At Asheville, North Carolina, we took I-40 to Waterville at the North Carolina/Tennessee border. At the exit, we crossed the Pigeon River and followed the road to the hydro-electric plant. I pulled over in the parking area where the white-water rafters and kayakers put in the river at 1237. Andy disconnect the car while I called the Great Smoky Mountains National Park Dispatch office to let them know we had arrived.

This is the Pigeon River. The kayakers and rafters put in the river in front of the power plant, behind that gray shed. That is also where Big Creek enters the river, from the right.




Andy drove on ahead of me so he could convince anyone driving out of Big Creek to back up to a wide spot in the road for me to pass them. I certainly was not going to back up. Maintenance Man Spence was just getting ready to mow the grass at the ranger station. When he saw us, he came out to direct me across the one-lane bridge across Chestnut Branch. I don’t think I could do it without someone directing me as the bridge is on a curve and there is a large boulder right where I would want to swing wide to line up.

We never met another vehicle coming down the road. I pulled up in front of our host campsite and waited for Andy to direct me to back in. Andy hooked up the utilities and I walked around and took pictures of Sao in the host site. This one is looking down the road to our site. The ditch in the foreground is to divert rainwater around our campsite. They have dug it out since last year and that is a good thing.



Here is a look back up the road to the parking lot. Green is powerful here.




For this picture, I was standing on the road between the group site and the host site.

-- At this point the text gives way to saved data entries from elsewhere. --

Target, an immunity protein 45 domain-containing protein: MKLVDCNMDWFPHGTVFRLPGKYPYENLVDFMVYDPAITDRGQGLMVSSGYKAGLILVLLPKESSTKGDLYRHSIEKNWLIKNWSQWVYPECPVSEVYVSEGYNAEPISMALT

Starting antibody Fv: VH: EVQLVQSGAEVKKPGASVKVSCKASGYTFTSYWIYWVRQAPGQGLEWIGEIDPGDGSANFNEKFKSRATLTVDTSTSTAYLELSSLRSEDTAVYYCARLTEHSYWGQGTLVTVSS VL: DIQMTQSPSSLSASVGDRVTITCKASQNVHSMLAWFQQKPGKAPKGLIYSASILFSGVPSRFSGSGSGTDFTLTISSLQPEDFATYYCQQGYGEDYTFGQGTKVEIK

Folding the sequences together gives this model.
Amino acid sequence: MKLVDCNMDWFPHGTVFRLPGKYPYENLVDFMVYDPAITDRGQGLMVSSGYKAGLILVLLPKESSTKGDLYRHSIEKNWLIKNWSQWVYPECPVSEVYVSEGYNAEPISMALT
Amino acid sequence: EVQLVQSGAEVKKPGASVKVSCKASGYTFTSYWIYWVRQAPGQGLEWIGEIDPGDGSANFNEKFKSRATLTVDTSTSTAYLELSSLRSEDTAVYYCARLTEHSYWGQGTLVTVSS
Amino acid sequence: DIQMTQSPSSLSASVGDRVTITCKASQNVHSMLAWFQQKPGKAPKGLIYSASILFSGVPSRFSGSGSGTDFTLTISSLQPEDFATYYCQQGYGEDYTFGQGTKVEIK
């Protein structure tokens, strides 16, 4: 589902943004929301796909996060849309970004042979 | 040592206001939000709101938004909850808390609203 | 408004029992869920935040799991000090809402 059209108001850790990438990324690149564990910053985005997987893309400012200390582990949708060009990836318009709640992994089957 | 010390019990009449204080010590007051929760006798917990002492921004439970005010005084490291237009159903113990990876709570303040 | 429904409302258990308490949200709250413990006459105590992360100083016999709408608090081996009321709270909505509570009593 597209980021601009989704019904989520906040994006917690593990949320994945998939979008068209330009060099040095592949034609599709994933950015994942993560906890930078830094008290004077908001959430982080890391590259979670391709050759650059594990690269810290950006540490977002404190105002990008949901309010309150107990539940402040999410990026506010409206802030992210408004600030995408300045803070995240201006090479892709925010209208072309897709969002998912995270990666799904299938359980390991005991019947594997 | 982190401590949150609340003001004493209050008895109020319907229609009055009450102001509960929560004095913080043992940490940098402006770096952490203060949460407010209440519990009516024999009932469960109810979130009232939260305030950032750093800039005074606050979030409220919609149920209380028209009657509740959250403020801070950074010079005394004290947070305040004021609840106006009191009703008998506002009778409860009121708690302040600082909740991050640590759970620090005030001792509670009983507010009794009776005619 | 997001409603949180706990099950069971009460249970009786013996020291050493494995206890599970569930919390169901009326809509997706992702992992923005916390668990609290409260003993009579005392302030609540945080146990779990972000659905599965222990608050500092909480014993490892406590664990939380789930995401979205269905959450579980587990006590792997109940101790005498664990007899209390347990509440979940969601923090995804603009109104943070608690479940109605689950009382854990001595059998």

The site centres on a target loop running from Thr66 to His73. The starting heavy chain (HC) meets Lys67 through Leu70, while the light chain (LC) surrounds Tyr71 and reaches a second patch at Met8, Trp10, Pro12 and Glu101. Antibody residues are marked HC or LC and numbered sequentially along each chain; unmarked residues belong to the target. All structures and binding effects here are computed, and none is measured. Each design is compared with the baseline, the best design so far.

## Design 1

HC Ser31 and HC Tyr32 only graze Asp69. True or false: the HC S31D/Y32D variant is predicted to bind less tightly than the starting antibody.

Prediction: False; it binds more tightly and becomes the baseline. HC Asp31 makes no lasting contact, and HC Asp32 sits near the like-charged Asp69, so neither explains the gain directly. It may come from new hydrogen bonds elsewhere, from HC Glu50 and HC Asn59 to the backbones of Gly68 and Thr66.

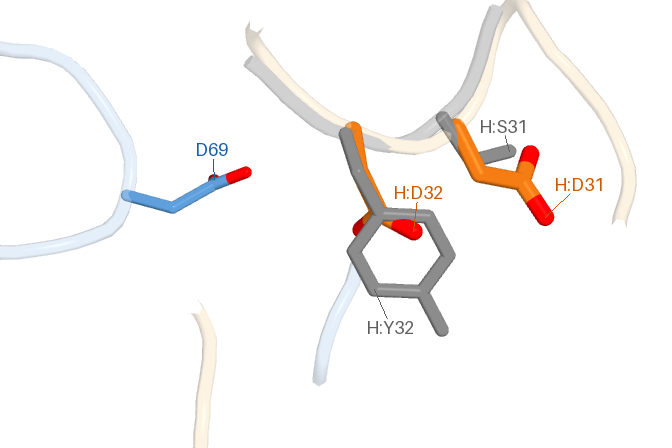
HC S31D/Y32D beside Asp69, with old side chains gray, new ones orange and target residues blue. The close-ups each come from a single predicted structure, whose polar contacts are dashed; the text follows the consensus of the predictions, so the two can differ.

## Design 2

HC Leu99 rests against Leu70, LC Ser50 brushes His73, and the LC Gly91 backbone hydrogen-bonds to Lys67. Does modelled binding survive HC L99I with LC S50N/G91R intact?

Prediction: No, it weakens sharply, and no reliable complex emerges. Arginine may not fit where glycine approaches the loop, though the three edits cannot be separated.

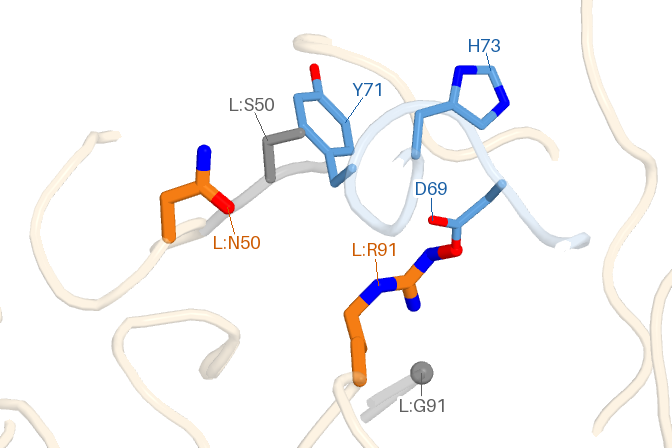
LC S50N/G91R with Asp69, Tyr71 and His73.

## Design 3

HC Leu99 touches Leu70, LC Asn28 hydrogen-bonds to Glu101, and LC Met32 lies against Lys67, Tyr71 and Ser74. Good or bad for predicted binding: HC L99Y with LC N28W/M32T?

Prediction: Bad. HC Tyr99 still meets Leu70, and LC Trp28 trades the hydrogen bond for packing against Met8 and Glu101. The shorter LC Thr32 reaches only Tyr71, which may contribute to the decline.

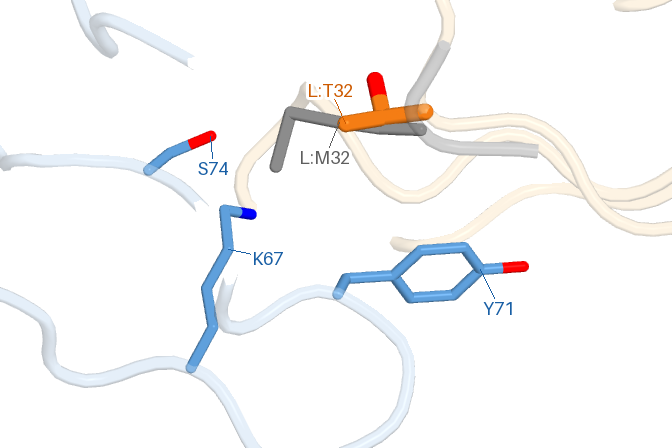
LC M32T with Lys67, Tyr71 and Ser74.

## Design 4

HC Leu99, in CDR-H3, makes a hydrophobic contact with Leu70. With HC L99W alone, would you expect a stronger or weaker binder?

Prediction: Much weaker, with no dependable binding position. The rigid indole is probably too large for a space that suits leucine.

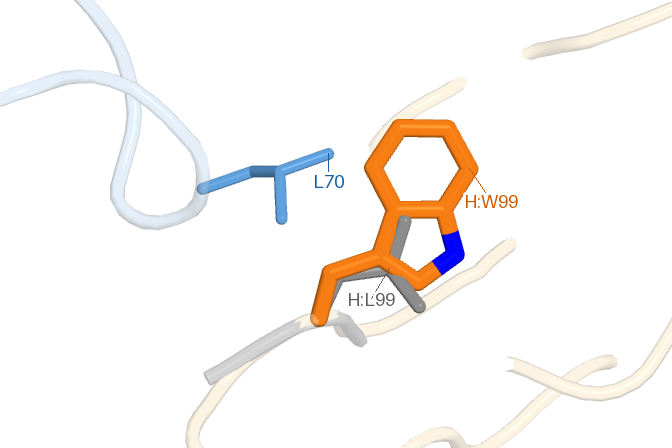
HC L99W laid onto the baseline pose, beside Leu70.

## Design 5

Here is a look at our yard from the door of the motorhome. Big Creek Trail, leading to the horse camp, is just beyond the green moss lawn. I have learned to love gravel. If it was not there, we would be in mud.




Then I walked down to the horse trail and took a picture back at Sao.




The leaves are not fully out, so we will have some sunshine if it comes out from behind the clouds.

Spence stopped in to welcome us back when he finished working. I took four or five pictures of him, but none of them turned out well. This was the best of the batch. I’ll get a better picture of him later.





His hair is still long, past his shoulders, and in a ponytail.

It has been a year since his father died and left Spence the farm. Now, the sisters are taking him to court for some cash from the estate, which has no cash. He said the court date is in June. I was hoping that the family feud would be over by now.

We set up our signal booster antenna, but still have no signal to get on line or use the cell phone. Hopefully, we’ll figure that out soon.